來源:作者:周春時間:2014-10-31熱度:0

我的高原:雙河
二、雙河
    赫章縣城在畢節(jié)幾個縣區(qū)來說,沒有相對獨特的地方,縣城小且不說,城市規(guī)劃由于起步較晚,城市規(guī)劃相對滯后,有特色點的就是一個冠以夜郎名的小廣場,還有就是條還沒有完工的同樣冠夜郎名的大馬路,寬點的地方雙向六車道,前后修建了幾年,之后動工建設的畢威高速通車了,夜郎大道建設壓力很大,從畢威高速下來進入赫章縣城的建設工地上,一片忙碌,大約到年底左右,這條叫做夜郎大道的縣城主干道才能全部建成。
    對這個小縣城來說,修建條環(huán)繞縣城的公路是特別需要的事情,有時要穿越夜郎大道的斑馬線時,一輛輛拖運棄土或礦石的大貨車高聲鳴著大喇叭呼嘯而來,讓人心驚膽顫,隨著經濟社會的不斷發(fā)展,20世紀90年代的設想和規(guī)劃現(xiàn)在看來已經不只是落后,而且還成了今天城市發(fā)展必須解決的問題。
    赫章歷史上隸屬威寧縣的管轄,上世紀40年代才建縣。最初的赫章縣城,在兩條河交匯的地方,依山旁水坐落著的幾十戶人家,一條大約五六米寬的泥土馬路從小鎮(zhèn)穿過,人們稱作雙河,這就是最初的小縣城。小縣城的形成從地理交通和軍事等角度來看,自然有著它之所以成為一個重鎮(zhèn)的原因。地處烏蒙山區(qū)的畢節(jié),往西去是云南廣闊的土地,北邊是天府之國歷來就是西南經濟中心的四川,雙河鎮(zhèn)恰恰就處在這樣一個節(jié)點上,從畢節(jié)市出來往西過了七星關進入赫章后,再朝西去就是威寧,那里已經和云南省的土地犬牙交錯了,往北,是云南的鎮(zhèn)雄縣,不過鎮(zhèn)雄有點像塊飛地,夾在四川和貴州的赫章、七星關區(qū)(原畢節(jié)縣)之間。從雙河小鎮(zhèn)往北穿過鎮(zhèn)雄就進入四川了,正因為這樣的緣由,趕考的學子、游走四方經商賺錢的商販、揮師征戰(zhàn)討伐的軍閥,都曾經在小鎮(zhèn)里留下各自的足印,如果要進入中原大地,這里是必須經歷的去處。

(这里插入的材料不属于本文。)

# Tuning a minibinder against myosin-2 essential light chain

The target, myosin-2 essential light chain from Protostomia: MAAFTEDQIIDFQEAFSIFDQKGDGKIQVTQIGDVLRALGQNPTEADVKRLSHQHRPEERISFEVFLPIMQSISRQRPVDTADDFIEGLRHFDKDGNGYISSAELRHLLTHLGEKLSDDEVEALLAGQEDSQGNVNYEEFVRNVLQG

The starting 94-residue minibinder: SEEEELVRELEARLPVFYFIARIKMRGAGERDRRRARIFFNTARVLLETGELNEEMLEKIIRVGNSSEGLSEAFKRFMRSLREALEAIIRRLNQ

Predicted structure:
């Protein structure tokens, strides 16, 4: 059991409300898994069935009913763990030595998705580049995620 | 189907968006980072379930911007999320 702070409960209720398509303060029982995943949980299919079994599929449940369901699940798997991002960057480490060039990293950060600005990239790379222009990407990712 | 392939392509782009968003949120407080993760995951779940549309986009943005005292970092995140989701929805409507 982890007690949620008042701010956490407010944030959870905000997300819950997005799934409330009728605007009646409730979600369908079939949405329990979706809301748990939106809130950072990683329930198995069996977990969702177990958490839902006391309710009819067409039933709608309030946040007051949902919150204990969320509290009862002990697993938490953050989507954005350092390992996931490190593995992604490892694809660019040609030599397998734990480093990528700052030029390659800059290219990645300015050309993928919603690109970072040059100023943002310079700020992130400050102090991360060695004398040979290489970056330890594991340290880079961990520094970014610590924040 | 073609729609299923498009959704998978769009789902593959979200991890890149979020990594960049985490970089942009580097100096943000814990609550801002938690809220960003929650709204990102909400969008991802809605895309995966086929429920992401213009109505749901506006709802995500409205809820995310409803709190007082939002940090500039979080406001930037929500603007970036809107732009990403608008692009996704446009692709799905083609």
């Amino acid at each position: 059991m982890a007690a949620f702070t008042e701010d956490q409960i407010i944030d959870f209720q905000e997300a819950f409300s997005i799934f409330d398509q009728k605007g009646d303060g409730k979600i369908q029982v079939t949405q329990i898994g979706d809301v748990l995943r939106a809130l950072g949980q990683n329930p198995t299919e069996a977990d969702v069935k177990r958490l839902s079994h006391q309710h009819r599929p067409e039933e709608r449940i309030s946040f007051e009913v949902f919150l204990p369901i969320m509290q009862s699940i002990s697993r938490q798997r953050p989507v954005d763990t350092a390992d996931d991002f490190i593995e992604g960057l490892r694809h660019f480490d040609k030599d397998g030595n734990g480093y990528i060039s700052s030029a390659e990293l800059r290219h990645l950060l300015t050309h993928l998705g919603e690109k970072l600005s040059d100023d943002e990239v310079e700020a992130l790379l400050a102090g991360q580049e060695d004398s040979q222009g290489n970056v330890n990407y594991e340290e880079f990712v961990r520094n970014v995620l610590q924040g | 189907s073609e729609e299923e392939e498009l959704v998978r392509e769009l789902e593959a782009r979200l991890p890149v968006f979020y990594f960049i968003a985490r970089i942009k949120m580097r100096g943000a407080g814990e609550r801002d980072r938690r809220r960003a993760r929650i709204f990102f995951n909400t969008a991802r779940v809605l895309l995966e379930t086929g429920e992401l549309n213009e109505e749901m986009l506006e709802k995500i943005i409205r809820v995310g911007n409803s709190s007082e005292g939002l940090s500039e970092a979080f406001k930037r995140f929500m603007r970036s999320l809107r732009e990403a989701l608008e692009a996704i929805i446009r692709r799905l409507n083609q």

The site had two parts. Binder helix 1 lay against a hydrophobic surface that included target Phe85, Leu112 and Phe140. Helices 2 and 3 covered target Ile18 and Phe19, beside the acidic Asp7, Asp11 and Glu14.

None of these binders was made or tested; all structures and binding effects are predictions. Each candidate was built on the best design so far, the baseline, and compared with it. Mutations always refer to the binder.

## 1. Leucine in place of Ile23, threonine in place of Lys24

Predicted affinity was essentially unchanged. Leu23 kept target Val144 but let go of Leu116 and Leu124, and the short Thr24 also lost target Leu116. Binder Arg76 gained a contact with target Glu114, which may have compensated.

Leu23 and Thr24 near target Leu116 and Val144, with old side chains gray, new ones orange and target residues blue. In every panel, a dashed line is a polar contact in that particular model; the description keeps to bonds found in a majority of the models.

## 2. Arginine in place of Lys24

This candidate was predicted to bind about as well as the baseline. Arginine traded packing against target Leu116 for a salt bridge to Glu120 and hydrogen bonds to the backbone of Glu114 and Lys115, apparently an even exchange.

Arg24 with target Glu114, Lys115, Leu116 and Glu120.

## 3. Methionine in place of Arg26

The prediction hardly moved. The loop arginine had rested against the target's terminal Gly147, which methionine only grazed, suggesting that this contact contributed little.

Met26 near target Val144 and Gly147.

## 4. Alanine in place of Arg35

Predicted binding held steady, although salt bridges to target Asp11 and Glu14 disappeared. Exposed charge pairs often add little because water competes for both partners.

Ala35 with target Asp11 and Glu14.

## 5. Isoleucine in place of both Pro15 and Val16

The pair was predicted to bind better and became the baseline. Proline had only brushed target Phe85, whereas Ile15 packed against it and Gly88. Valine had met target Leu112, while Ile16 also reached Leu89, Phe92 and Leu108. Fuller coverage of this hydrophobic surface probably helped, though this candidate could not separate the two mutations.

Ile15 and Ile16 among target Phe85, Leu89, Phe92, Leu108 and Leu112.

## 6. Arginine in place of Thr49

    烏蒙高原的大山巍峨連綿,在民國以前的時候,這片高原并沒有如今這般稠密的人口,漫山遍野一般都是古樹參天,亞熱帶的季風氣候在滋潤著這片高原,草木茂盛而蒼郁,望去像一片綠色海洋,登高遠眺,峰巒如聚,綠海茫茫,那些跟隨著明王朝軍隊征討掃滅元末殘余勢力的江南子弟,將這片高原稱之為黒洋大箐,那是一種對前路艱險更是對自然的敬畏。除卻明朝時代奢香夫人開琢的古驛道“五尺道”外,這里還沒有多少公路,交通閉塞和交通難的情勢下,是沒有多少人能夠在這片高原上東奔西去和南來北往的,何況在那些密林深處險要的關隘還有兇殘的虎狼和剪徑的綠林強盜。

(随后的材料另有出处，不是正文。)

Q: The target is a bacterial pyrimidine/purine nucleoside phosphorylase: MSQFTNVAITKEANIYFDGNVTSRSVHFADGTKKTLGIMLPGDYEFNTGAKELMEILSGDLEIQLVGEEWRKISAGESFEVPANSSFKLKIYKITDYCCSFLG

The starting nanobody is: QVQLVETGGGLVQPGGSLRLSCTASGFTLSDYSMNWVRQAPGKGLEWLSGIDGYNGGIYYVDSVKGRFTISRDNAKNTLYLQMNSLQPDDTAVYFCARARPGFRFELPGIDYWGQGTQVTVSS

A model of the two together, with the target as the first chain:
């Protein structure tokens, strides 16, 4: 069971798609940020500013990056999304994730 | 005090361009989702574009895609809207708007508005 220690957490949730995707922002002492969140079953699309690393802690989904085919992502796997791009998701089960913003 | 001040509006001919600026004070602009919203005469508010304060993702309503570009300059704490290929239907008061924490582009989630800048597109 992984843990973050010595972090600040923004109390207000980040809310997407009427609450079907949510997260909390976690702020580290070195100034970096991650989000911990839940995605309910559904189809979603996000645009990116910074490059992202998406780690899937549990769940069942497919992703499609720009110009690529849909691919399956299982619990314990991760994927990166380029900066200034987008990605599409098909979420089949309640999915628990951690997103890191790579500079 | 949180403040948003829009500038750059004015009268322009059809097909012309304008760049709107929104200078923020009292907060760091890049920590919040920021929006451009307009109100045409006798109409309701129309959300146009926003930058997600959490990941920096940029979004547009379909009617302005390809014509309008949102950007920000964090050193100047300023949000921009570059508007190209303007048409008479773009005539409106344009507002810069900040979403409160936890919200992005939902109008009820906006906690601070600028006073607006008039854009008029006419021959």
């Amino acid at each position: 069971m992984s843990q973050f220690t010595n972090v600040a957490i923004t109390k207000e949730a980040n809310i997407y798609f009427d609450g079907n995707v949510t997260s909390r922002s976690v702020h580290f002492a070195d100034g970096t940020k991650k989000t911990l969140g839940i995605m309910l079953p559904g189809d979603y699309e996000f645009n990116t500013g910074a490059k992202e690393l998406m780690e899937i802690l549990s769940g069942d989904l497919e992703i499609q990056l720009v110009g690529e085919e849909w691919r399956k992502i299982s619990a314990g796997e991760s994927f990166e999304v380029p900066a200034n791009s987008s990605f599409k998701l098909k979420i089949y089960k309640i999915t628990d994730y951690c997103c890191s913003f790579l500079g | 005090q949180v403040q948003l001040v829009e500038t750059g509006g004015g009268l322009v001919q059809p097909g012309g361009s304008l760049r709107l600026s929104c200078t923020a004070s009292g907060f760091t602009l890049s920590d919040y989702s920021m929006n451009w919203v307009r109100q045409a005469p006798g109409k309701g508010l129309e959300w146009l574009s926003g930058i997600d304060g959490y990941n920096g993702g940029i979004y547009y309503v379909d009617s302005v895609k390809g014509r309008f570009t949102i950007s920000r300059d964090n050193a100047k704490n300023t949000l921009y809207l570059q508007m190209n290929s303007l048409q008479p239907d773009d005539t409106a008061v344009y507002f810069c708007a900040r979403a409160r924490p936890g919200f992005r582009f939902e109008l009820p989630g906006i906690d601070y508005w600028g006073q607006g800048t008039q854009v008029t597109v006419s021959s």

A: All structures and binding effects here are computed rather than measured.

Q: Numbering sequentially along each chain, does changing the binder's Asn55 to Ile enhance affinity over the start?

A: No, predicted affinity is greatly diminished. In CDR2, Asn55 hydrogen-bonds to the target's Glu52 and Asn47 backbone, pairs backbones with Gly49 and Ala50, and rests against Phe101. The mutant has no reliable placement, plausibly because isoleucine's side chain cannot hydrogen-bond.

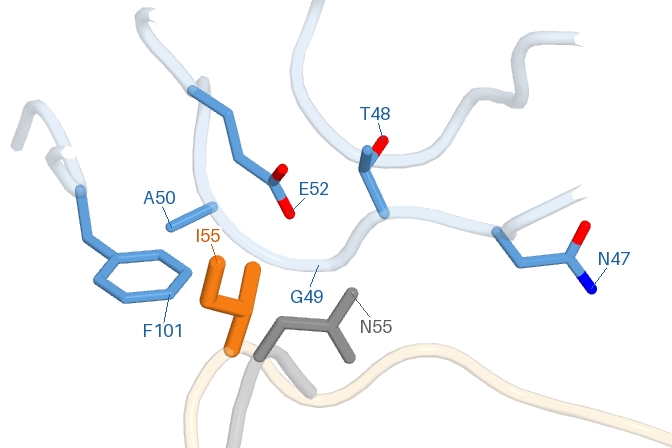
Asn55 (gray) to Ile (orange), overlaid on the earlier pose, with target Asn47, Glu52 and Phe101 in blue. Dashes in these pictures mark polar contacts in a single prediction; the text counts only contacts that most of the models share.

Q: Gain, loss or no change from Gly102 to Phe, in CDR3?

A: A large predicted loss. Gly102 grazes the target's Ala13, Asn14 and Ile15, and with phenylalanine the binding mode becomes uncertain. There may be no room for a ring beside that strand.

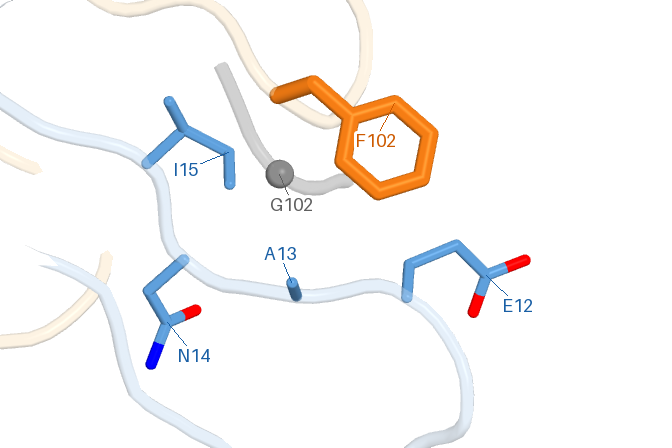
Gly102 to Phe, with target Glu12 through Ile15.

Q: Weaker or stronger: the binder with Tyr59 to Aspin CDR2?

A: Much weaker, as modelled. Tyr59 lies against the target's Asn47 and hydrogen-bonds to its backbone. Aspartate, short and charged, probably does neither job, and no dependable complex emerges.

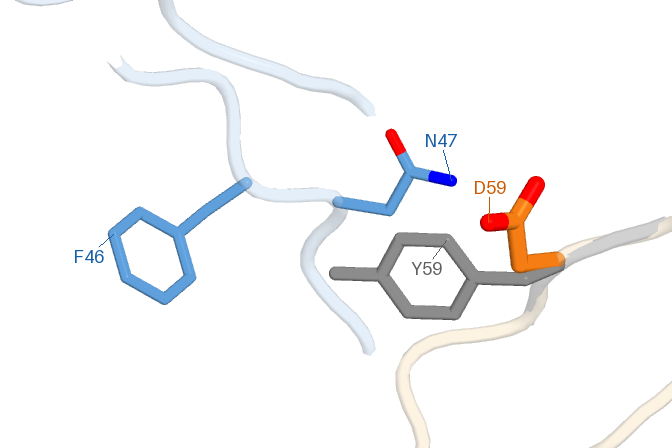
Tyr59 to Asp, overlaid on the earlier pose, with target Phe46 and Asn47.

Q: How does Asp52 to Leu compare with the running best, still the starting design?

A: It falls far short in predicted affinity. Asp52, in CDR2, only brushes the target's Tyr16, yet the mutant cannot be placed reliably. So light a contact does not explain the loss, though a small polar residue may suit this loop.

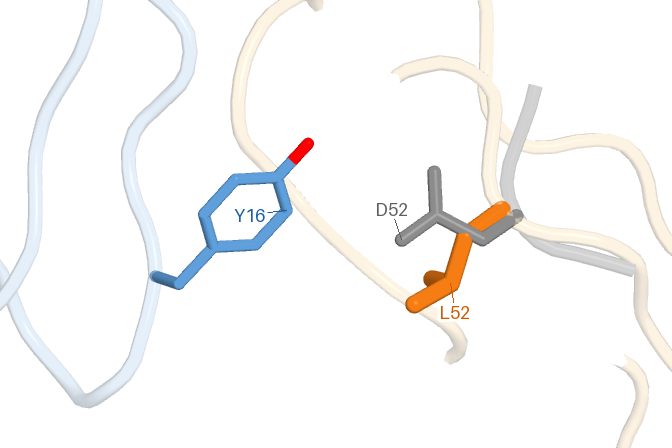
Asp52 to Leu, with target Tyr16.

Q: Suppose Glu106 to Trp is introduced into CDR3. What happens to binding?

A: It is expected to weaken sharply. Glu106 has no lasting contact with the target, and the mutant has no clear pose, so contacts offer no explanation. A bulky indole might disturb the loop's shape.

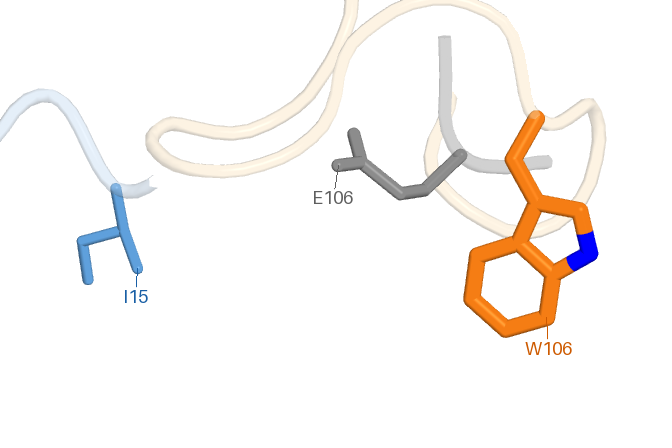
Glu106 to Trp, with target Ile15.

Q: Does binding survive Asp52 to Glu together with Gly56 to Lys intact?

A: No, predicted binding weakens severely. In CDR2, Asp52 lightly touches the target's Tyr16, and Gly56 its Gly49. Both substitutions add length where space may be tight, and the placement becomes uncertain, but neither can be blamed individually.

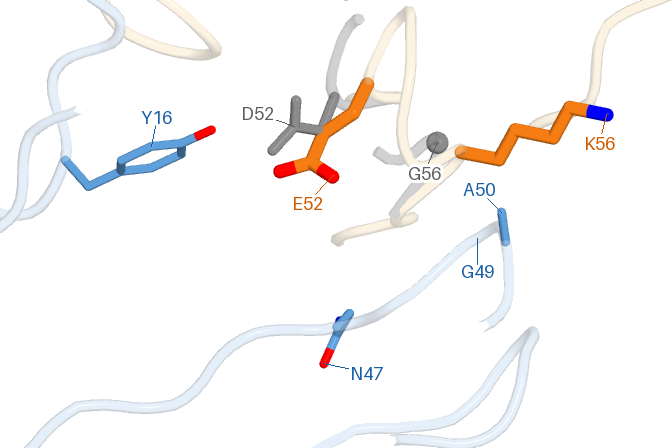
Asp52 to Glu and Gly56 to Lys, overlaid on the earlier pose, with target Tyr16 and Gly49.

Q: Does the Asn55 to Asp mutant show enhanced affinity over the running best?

    已經成為小縣城的雙河,盡管和繁榮一點也沾不上邊兒,但對于一個滿身風塵的旅人來說,在小街上的小旅館里駐一駐足,應該是漫長旅途里的一個溫馨瞬間。小城沒有幾家旅店,也沒有多少人家,有姓呂的,好像還有姓姚、徐、阮、彭等幾姓人家,有一個叫呂家旅社的小旅館,好像是二層樓房,條件很簡陋,不過特別的整潔干凈,沒通上電,照明用的是煤油燈,在小旅館的后院里,有一個小小的庭院,放著一些別致的盆景,還有個盛水的石水缸,水缸上鐫刻著“明月松間照,清泉石上流”的詩句,當一提到那地方的時候,我總覺得是那樣溫馨,在那個小旅館里,還發(fā)生著一些遙遠著的故事,那時候的交通特別的落后,從鄉(xiāng)下進城還沒有客運車輛往來,靠的是馬車或是供銷合作社進城拉運日常百貨的車子,那時的農村經濟特別落后,除了種出來的糧食,再就是養(yǎng)牛為種田,養(yǎng)豬為過年,養(yǎng)雞養(yǎng)鴨為燈油鹽巴錢的那種狀況,農村人的手頭說有多拮據就有多拮據。但是那時候已經出現(xiàn)了彩色電影,有時候還放映從西方國家引進的片子,農村人已經可以想象到五繽紜的城市生活,但是那時候除了在外面城市讀書的學生,沒有幾個人能到大城市里逛逛,就連小縣城也沒多少鄉(xiāng)下人去過,一個向往城市的農村姑娘,在一個鄉(xiāng)下電影放映員的甜言蜜語下,跟隨他到了小縣城,那男人大了小姑娘十五六歲,在那個小旅館里,電影放映員奪去了那個小姑娘的貞潔,弄臟了旅館的床單,旅館老板娘將小姑娘罵了一頓,然后逼著她洗了又洗直到洗干凈了方才作罷。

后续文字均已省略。